Essentially, with the Client/Server model, there was a break between what the client application could do and what the user could. Application and user were separate entities with different levels of trust – even though the client application was running on the user’s device and, as such, should not really be trusted any more than the user could. With the multi-tier model, this changes; the client application is not treated as identical with the user; the application only sees what the user is allowed to see, and data that is not intended for the user never even makes it out onto the wire.

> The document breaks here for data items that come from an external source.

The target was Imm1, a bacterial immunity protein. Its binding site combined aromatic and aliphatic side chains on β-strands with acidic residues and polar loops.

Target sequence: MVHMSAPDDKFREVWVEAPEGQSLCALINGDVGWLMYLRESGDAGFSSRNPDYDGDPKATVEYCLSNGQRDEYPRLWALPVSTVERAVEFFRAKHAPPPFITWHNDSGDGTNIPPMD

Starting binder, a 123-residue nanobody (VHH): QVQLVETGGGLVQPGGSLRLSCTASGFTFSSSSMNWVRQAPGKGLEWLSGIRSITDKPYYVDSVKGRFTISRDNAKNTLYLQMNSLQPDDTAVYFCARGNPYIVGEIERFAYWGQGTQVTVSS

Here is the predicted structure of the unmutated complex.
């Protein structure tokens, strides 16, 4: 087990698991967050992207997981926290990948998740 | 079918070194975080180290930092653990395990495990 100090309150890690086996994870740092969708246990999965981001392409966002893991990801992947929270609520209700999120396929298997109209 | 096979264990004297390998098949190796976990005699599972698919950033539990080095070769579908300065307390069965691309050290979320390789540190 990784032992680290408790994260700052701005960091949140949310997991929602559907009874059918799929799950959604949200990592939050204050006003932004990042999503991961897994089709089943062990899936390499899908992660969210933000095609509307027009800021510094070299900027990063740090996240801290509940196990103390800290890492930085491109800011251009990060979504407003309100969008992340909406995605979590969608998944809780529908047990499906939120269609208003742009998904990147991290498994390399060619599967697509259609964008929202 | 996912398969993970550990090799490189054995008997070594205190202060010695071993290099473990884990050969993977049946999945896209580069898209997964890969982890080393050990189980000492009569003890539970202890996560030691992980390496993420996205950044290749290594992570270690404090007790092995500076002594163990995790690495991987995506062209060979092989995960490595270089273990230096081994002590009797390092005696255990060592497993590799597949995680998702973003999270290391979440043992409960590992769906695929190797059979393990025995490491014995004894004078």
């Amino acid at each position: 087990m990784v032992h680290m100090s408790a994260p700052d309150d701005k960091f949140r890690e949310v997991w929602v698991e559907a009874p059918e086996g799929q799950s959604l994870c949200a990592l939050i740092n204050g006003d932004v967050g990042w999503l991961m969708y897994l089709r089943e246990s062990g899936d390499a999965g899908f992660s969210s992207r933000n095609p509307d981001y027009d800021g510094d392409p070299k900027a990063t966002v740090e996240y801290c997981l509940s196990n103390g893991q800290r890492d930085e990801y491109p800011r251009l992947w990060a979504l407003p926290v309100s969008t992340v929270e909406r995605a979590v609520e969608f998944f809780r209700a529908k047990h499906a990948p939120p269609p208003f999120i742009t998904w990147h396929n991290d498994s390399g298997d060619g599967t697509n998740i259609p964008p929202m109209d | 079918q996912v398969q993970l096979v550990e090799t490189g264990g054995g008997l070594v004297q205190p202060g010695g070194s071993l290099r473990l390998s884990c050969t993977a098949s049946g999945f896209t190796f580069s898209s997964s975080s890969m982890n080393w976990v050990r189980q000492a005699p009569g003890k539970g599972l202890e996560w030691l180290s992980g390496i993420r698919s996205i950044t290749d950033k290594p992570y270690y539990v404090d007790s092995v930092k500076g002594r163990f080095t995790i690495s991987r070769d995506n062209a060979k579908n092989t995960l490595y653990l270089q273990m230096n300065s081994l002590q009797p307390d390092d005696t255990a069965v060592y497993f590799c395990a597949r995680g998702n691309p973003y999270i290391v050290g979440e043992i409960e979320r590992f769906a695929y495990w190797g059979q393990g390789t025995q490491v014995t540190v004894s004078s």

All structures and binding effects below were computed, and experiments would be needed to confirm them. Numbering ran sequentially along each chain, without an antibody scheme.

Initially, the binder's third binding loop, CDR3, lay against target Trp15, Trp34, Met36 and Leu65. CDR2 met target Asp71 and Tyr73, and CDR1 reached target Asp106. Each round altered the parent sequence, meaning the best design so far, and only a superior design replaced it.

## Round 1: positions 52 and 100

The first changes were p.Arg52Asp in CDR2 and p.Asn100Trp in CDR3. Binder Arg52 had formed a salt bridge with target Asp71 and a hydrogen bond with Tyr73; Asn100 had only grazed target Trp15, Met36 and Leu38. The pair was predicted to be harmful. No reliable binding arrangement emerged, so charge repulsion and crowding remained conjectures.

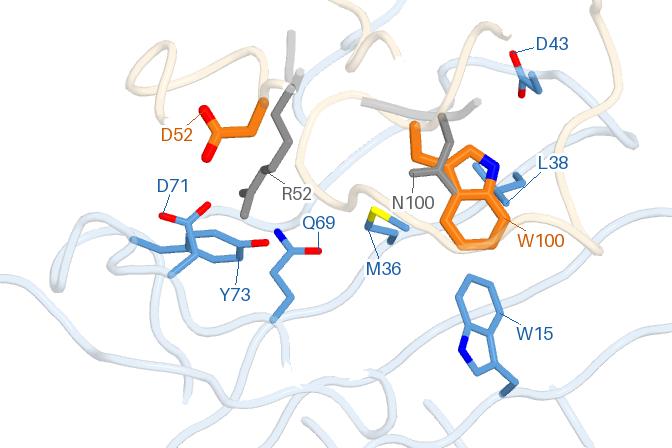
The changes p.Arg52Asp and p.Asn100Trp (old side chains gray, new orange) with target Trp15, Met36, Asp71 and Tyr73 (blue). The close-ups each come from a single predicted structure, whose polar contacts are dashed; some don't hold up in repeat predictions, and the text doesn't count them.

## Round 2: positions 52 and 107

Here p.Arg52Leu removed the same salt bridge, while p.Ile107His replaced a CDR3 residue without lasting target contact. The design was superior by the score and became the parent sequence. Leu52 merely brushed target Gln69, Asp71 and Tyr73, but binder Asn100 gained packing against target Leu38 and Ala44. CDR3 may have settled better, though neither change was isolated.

To give a concrete example, imagine you are writing the next Facebook, and your database will eventually contain the private and personal data of thousands, if not millions of users. You would not want to leave it up to the application on Joe’s phone to decide whether to download and show Jane’s private information, you would want that kind of decision to happen on your server, where it is under your control. If Joe were not allowed to see a certain piece of information about Jane, then Joe’s client application – action on behalf of Joe – should not have the right to access this information, either.

Basically, the middle tier acts as a filter, or a funnel, with access to the full database on the back end and tight control over who can access or modify what on the front.

Business Rules on the Client Tier

Of course there is still a case to be made for having some business logic on the client tier as well, but this business logic should complement the rules that are enforced on the server, mainly for user convenience. In other words, the client should try and enforce rules where it can and not let the user enter bad data, or warn him early on when entering bad data – but this should be only so the user gets faster feedback about problems, or can avoid them altogether, without waiting for the server to reject them. The server should never rely on the client to have enforced these rules.

For example, think of Twitter. A good client will enforce the 140 character limit locally, maybe show a counter, and stop you from sending a tweet that is too long, for example by graying out the Send button. That’s client side rule enforcement. But even if every client did that, it would still be expected from the server to double-check the rules, and reject a tweet that is too long, if it somehow slipped through the cracks. As a rule of thumb, client side checks are for convenience, and for convenience only; the middle tier server is and must be authoritative for what is allowed and what is not.

Summary

In this chapter, we took a look back at how database applications started out, last century, using the Client/Server model. While this architecture had its time and place, we saw what drawbacks it has in the current world of computing, where the internet and mobile devices have taken the user out of the local company network and into home offices and onto the street. We’ve learned about multi-tier architecture, which was designed to solve these problems, and touched briefly on some of the benefits a middle-tier server brings, especially for mobile clients.

In the next remaining chapters, we will delve deeper into the various concepts behind multi-tier architecture. We will take a close look at business logic and all it entails in Chapter 18, and then continue on to look at database abstraction, and how multi-tier benefits the development of diverse clients to complement your iOS application. Finally, we will look at Data Abstract, a commercial multi-tier framework for iOS (and many other platforms) developed by our employer, RemObjects Software, and its approach to solving multi-tier. You have already seen Data Abstract in practical use throughout Part Two.